Exact duplicates of all entries are needed.

======== Data provided

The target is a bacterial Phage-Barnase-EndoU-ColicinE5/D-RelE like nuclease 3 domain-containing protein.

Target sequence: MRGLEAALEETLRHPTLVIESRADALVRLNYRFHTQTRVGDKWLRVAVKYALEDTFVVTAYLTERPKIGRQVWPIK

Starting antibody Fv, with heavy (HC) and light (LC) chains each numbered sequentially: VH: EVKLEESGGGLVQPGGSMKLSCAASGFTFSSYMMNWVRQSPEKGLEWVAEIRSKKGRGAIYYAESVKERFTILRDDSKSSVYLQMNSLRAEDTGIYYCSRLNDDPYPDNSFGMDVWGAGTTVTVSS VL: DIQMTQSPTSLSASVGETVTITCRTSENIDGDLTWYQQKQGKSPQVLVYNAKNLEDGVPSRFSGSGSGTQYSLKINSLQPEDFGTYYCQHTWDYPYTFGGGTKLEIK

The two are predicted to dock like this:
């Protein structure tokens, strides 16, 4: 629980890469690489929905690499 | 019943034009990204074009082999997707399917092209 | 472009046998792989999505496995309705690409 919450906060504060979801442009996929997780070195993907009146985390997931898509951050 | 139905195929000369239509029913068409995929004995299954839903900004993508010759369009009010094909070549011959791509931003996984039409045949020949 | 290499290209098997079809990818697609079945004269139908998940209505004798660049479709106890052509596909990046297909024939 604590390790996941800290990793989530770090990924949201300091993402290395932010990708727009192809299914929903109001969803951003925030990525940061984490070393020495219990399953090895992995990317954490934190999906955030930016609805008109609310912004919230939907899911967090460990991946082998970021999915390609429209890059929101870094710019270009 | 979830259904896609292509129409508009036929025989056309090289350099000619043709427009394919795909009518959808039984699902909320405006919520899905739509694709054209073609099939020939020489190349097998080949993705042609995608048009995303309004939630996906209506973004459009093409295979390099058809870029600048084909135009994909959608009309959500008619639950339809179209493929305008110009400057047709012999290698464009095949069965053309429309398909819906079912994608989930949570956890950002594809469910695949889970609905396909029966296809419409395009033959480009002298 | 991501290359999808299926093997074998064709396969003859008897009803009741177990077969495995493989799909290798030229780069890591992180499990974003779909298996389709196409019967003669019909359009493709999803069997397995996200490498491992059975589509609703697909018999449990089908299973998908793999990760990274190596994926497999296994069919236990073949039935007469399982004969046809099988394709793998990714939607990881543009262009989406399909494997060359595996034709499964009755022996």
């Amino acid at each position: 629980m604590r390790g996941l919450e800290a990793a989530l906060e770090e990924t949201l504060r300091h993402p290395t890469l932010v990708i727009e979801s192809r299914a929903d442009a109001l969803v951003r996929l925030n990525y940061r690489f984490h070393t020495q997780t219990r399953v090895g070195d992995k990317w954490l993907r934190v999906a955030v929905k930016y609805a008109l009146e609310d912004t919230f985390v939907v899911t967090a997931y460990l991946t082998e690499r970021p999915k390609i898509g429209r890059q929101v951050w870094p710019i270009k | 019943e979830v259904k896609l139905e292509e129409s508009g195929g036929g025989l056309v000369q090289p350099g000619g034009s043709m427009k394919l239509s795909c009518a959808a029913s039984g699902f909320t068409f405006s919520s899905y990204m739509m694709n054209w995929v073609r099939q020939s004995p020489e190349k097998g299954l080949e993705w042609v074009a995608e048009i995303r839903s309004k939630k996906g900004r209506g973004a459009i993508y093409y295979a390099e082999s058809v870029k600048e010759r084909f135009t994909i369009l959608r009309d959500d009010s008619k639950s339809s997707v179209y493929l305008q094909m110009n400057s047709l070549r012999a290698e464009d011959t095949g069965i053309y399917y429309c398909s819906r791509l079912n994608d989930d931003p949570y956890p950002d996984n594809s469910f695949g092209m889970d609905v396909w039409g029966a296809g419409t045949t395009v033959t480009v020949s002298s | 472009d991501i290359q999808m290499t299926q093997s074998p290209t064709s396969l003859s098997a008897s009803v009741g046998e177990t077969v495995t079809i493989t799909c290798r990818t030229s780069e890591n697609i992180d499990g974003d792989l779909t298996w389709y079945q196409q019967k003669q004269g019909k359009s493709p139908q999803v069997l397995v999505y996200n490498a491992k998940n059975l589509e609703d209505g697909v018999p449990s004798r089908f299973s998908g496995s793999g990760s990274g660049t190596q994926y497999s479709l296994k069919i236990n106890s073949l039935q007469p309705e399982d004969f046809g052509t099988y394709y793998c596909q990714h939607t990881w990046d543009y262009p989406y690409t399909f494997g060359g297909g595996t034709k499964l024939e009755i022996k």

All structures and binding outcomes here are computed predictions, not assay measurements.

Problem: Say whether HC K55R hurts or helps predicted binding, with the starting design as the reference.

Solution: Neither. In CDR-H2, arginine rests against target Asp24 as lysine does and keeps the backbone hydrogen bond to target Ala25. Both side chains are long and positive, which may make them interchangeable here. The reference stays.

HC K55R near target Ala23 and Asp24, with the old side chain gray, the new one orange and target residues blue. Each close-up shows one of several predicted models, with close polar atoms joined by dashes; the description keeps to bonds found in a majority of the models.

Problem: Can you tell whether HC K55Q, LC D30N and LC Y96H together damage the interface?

================

> Output
The target is a bacterial Phage-Barnase-EndoU-ColicinE5/D-RelE like nuclease 3 domain-containing protein.

Target sequence: MRGLEAALEETLRHPTLVIESRADALVRLNYRFHTQTRVGDKWLRVAVKYALEDTFVVTAYLTERPKIGRQVWPIK

Starting antibody Fv, with heavy (HC) and light (LC) chains each numbered sequentially: VH: EVKLEESGGGLVQPGGSMKLSCAASGFTFSSYMMNWVRQSPEKGLEWVAEIRSKKGRGAIYYAESVKERFTILRDDSKSSVYLQMNSLRAEDTGIYYCSRLNDDPYPDNSFGMDVWGAGTTVTVSS VL: DIQMTQSPTSLSASVGETVTITCRTSENIDGDLTWYQQKQGKSPQVLVYNAKNLEDGVPSRFSGSGSGTQYSLKINSLQPEDFGTYYCQHTWDYPYTFGGGTKLEIK

The two are predicted to dock like this:
């Protein structure tokens, strides 16, 4: 629980890469690489929905690499 | 019943034009990204074009082999997707399917092209 | 472009046998792989999505496995309705690409 919450906060504060979801442009996929997780070195993907009146985390997931898509951050 | 139905195929000369239509029913068409995929004995299954839903900004993508010759369009009010094909070549011959791509931003996984039409045949020949 | 290499290209098997079809990818697609079945004269139908998940209505004798660049479709106890052509596909990046297909024939 604590390790996941800290990793989530770090990924949201300091993402290395932010990708727009192809299914929903109001969803951003925030990525940061984490070393020495219990399953090895992995990317954490934190999906955030930016609805008109609310912004919230939907899911967090460990991946082998970021999915390609429209890059929101870094710019270009 | 979830259904896609292509129409508009036929025989056309090289350099000619043709427009394919795909009518959808039984699902909320405006919520899905739509694709054209073609099939020939020489190349097998080949993705042609995608048009995303309004939630996906209506973004459009093409295979390099058809870029600048084909135009994909959608009309959500008619639950339809179209493929305008110009400057047709012999290698464009095949069965053309429309398909819906079912994608989930949570956890950002594809469910695949889970609905396909029966296809419409395009033959480009002298 | 991501290359999808299926093997074998064709396969003859008897009803009741177990077969495995493989799909290798030229780069890591992180499990974003779909298996389709196409019967003669019909359009493709999803069997397995996200490498491992059975589509609703697909018999449990089908299973998908793999990760990274190596994926497999296994069919236990073949039935007469399982004969046809099988394709793998990714939607990881543009262009989406399909494997060359595996034709499964009755022996």
């Amino acid at each position: 629980m604590r390790g996941l919450e800290a990793a989530l906060e770090e990924t949201l504060r300091h993402p290395t890469l932010v990708i727009e979801s192809r299914a929903d442009a109001l969803v951003r996929l925030n990525y940061r690489f984490h070393t020495q997780t219990r399953v090895g070195d992995k990317w954490l993907r934190v999906a955030v929905k930016y609805a008109l009146e609310d912004t919230f985390v939907v899911t967090a997931y460990l991946t082998e690499r970021p999915k390609i898509g429209r890059q929101v951050w870094p710019i270009k | 019943e979830v259904k896609l139905e292509e129409s508009g195929g036929g025989l056309v000369q090289p350099g000619g034009s043709m427009k394919l239509s795909c009518a959808a029913s039984g699902f909320t068409f405006s919520s899905y990204m739509m694709n054209w995929v073609r099939q020939s004995p020489e190349k097998g299954l080949e993705w042609v074009a995608e048009i995303r839903s309004k939630k996906g900004r209506g973004a459009i993508y093409y295979a390099e082999s058809v870029k600048e010759r084909f135009t994909i369009l959608r009309d959500d009010s008619k639950s339809s997707v179209y493929l305008q094909m110009n400057s047709l070549r012999a290698e464009d011959t095949g069965i053309y399917y429309c398909s819906r791509l079912n994608d989930d931003p949570y956890p950002d996984n594809s469910f695949g092209m889970d609905v396909w039409g029966a296809g419409t045949t395009v033959t480009v020949s002298s | 472009d991501i290359q999808m290499t299926q093997s074998p290209t064709s396969l003859s098997a008897s009803v009741g046998e177990t077969v495995t079809i493989t799909c290798r990818t030229s780069e890591n697609i992180d499990g974003d792989l779909t298996w389709y079945q196409q019967k003669q004269g019909k359009s493709p139908q999803v069997l397995v999505y996200n490498a491992k998940n059975l589509e609703d209505g697909v018999p449990s004798r089908f299973s998908g496995s793999g990760s990274g660049t190596q994926y497999s479709l296994k069919i236990n106890s073949l039935q007469p309705e399982d004969f046809g052509t099988y394709y793998c596909q990714h939607t990881w990046d543009y262009p989406y690409t399909f494997g060359g297909g595996t034709k499964l024939e009755i022996k």

All structures and binding outcomes here are computed predictions, not assay measurements.

Problem: Say whether HC K55R hurts or helps predicted binding, with the starting design as the reference.

Solution: Neither. In CDR-H2, arginine rests against target Asp24 as lysine does and keeps the backbone hydrogen bond to target Ala25. Both side chains are long and positive, which may make them interchangeable here. The reference stays.

HC K55R near target Ala23 and Asp24, with the old side chain gray, the new one orange and target residues blue. Each close-up shows one of several predicted models, with close polar atoms joined by dashes; the description keeps to bonds found in a majority of the models.

Problem: Can you tell whether HC K55Q, LC D30N and LC Y96H together damage the interface?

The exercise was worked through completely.